Just this morning, Scott was quoting my favorite line from this story. Scott has never heard the tape; like my kids, he only knows the tale from my patchy reminiscences. But as I wrote last month, the bits I remember are inextricably woven into our family vocabulary. Wonderboy woke up a nasty cold this morning, and his nose is, um, disgusting, to put it bluntly. When Scott walked into the kitchen, the Boy beamed at him through the goop and tottered toward his daddy for a wrestle. Scott scarcely flinched at the affront to his shirt (ew) but I heard him mutter, “Horrible, horrible! But I like you anyway.”
So far, ours has been a spring of swoops and dives. Giant up-swoop: Wonderboy is walking! Really and truly walking, all over the house, sometimes clapping for himself as he goes. He can’t get up onto his feet by himself yet, but if you stand him up he takes off like a little wind-up toy. He is walking for the sheer joy of motion, not as a way of getting somewhere, not as a means to an end, but as an end in itself. It is all about the going (which of course I can’t help seeing as a metaphor for our philosophy of education: it’s about process, not product). I wish I could upload video here; I wish everyone could see this eager boy trucking along, he who had to wait seventeen months for mobility. He is a Wonder-of-wonders-boy.
Little down-swoop: He is a boy who scared his mother silly by having a major nosebleed in the middle of a nap one day last week. I went to get him up and aaaaahhhhh! He was lying there drenched in blood. Now you know that given Jane’s history our first thought, whenever there is unusual bleeding involved with one of our children, is going to be ‘low platelets?’ So of course we had to take him in for a blood test, which I am thrilled to say came back perfectly normal. The nosebleed seems to have been merely a change-of-season dryness thing. Whew.
Then three days later I discovered the Boy had a mouthful of sores. Thrush. Ugh. Enough said. (But he’s doing better now, thanks.)

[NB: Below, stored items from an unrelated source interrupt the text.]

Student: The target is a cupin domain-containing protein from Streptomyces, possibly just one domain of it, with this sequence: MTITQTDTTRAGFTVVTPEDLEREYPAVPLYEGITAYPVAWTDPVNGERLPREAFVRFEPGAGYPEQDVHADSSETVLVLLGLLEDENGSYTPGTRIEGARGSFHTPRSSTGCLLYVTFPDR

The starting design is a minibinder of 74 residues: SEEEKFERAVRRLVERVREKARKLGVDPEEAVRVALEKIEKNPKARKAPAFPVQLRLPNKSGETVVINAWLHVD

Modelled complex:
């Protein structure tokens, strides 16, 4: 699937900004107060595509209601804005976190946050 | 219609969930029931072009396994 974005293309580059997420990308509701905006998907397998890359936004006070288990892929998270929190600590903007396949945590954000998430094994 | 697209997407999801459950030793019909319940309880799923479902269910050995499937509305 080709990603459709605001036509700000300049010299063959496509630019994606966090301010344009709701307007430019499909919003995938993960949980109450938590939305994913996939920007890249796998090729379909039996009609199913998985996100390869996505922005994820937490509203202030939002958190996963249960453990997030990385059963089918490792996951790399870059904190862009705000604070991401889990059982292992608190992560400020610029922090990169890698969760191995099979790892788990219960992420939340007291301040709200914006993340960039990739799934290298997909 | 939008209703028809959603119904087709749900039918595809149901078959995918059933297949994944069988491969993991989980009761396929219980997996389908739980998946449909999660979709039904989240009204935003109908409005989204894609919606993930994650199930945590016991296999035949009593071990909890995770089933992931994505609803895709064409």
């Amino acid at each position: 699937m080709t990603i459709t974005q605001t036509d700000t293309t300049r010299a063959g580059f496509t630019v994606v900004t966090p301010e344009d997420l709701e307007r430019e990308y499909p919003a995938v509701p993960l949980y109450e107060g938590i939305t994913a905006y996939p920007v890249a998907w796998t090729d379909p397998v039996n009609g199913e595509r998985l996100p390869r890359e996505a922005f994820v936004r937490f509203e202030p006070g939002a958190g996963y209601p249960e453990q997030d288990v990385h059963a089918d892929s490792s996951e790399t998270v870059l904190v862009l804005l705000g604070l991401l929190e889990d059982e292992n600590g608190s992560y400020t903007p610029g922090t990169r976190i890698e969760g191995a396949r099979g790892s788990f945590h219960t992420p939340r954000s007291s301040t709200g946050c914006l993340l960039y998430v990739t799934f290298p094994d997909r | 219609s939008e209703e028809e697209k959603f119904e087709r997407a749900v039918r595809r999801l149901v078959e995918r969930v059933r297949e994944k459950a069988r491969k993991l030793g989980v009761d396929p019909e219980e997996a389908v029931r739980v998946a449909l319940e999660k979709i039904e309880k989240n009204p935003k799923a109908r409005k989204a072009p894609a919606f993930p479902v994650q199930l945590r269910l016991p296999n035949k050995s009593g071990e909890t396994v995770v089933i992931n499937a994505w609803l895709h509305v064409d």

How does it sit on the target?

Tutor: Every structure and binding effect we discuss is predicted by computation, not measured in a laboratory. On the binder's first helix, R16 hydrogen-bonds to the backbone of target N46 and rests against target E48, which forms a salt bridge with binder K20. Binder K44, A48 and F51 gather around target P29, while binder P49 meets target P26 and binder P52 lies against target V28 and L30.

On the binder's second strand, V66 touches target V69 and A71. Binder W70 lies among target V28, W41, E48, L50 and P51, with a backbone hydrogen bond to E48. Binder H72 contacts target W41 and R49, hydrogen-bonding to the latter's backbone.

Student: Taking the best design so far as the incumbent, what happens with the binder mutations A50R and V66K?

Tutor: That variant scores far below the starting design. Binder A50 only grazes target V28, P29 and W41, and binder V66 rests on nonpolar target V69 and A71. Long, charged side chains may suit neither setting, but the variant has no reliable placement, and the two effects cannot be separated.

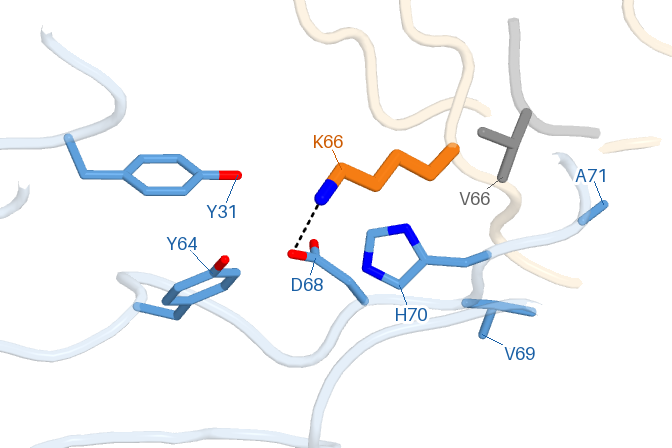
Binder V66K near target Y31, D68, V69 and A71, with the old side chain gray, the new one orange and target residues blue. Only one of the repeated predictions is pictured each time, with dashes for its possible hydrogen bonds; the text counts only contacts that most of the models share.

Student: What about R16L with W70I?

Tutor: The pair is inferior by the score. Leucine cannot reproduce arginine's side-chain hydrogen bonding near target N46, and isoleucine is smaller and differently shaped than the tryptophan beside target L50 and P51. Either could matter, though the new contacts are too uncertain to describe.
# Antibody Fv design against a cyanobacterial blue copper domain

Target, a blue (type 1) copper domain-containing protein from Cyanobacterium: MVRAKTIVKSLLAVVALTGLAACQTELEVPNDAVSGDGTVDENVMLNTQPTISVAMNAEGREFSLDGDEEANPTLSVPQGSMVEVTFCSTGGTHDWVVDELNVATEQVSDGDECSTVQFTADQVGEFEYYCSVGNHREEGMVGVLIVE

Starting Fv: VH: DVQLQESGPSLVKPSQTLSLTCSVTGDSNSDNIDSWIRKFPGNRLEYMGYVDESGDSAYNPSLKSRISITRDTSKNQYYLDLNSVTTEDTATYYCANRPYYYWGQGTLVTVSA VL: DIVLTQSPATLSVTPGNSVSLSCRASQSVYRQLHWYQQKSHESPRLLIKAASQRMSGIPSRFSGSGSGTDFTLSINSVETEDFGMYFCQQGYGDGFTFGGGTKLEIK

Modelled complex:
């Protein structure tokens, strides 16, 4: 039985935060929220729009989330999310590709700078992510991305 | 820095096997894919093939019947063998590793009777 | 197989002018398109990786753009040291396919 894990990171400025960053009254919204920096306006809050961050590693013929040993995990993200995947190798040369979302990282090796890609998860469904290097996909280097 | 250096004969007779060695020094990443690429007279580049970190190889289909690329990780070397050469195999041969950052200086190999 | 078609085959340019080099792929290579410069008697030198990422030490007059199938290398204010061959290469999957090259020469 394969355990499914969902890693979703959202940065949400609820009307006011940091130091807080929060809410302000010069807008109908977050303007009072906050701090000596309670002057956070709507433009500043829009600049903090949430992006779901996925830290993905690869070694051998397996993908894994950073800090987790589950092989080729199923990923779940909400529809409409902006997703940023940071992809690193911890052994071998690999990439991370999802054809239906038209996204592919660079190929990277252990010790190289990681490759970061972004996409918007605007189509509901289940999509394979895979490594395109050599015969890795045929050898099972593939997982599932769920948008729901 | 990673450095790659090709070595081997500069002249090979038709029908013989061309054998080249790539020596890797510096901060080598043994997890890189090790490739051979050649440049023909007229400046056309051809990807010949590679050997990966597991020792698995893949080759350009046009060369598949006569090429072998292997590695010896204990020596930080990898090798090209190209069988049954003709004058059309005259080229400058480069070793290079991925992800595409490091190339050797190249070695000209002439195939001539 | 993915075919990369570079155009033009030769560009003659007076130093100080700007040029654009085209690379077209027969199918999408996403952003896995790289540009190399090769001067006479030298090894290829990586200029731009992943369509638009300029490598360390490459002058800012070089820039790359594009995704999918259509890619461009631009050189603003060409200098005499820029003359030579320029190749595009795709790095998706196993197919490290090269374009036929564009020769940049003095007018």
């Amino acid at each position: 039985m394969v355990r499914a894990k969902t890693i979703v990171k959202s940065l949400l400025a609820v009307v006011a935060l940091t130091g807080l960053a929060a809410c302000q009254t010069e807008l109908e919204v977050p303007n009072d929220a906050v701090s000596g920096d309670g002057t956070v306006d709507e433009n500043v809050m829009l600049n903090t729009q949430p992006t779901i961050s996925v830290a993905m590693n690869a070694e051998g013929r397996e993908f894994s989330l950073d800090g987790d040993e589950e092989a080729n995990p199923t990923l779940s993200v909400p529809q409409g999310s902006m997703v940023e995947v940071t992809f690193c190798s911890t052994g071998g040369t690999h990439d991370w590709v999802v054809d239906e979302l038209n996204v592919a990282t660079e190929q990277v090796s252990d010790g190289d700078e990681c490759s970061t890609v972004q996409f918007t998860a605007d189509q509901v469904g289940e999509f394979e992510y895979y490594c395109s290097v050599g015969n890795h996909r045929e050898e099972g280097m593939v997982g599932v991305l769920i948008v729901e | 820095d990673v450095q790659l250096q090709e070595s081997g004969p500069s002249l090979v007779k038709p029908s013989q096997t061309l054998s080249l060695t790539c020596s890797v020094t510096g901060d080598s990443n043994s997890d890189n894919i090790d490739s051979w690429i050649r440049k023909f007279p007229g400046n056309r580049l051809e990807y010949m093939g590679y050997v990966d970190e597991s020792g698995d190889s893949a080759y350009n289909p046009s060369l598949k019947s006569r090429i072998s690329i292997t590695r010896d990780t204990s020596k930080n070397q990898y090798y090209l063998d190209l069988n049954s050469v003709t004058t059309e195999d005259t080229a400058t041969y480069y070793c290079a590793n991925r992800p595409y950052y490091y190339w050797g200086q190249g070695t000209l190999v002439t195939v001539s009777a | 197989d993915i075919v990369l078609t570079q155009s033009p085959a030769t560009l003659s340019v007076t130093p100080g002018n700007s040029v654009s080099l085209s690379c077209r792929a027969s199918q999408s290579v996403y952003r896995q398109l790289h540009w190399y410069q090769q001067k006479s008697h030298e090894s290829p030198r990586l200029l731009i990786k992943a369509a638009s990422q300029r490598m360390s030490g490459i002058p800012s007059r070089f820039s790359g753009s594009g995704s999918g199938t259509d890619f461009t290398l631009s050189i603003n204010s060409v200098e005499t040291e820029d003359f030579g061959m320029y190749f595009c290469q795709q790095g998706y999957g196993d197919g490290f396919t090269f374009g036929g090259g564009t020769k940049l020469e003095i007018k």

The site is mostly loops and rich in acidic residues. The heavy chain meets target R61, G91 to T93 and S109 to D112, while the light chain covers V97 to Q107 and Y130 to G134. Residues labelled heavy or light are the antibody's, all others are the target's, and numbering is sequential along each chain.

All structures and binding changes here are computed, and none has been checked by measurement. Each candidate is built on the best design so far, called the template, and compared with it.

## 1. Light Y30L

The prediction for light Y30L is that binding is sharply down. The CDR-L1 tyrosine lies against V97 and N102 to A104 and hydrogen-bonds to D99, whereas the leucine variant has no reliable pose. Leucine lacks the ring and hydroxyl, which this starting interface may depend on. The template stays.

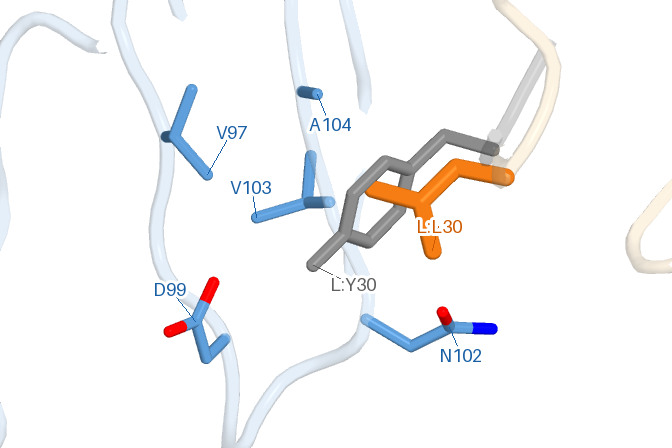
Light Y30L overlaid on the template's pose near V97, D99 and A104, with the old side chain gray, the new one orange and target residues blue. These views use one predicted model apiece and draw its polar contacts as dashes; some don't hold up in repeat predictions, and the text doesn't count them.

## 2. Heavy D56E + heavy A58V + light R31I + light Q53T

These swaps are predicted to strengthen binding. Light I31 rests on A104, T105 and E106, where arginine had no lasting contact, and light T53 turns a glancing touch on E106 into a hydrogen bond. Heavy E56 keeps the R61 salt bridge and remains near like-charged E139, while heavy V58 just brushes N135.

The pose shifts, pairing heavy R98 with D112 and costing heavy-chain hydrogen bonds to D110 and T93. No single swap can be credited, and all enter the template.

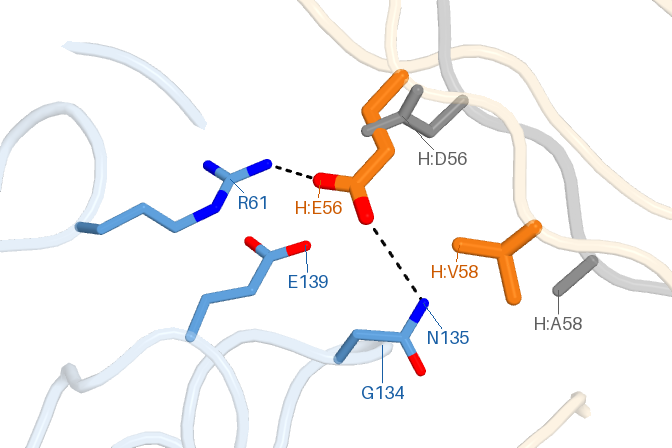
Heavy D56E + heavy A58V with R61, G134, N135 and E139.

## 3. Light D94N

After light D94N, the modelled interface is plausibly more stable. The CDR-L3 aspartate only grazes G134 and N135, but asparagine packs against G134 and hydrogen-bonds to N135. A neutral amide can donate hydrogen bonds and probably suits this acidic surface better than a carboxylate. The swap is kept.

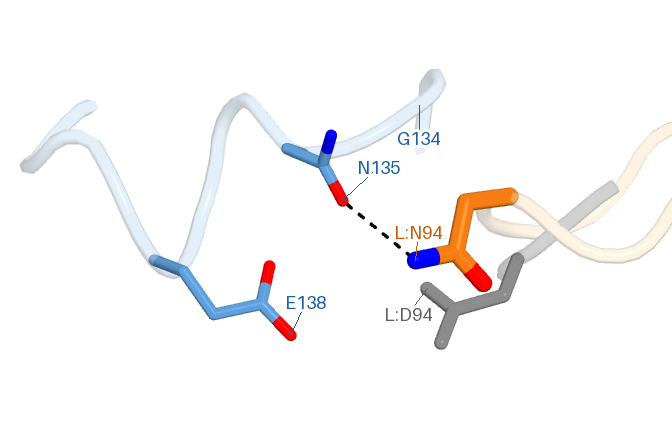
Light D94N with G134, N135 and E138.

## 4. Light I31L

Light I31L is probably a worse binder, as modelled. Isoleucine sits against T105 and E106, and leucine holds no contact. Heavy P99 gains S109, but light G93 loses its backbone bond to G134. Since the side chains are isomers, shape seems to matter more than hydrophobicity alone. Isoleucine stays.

So that was two unplanned doctor visits in the space of a week. A few days later I found a tick happily dining on my stomach. ::::shudder:::: When we pulled him out, his head remained stuck tight. Ugh ugh ugh. I wound up having to go to the doctor on Saturday morning to have it dug out. Not exactly the way I’d planned to start the day of our (big upswoop coming) 11th anniversary. But you know, it sort of fit the ‘so ridiculous you have to laugh’ motif we’ve got woven through this marriage. As a couple, Scott and I seem to be a magnet for misadventures. Somehow we don’t mind, because we love a good story. And you don’t get good story if the roller coaster stays flat. It’s got to swoop.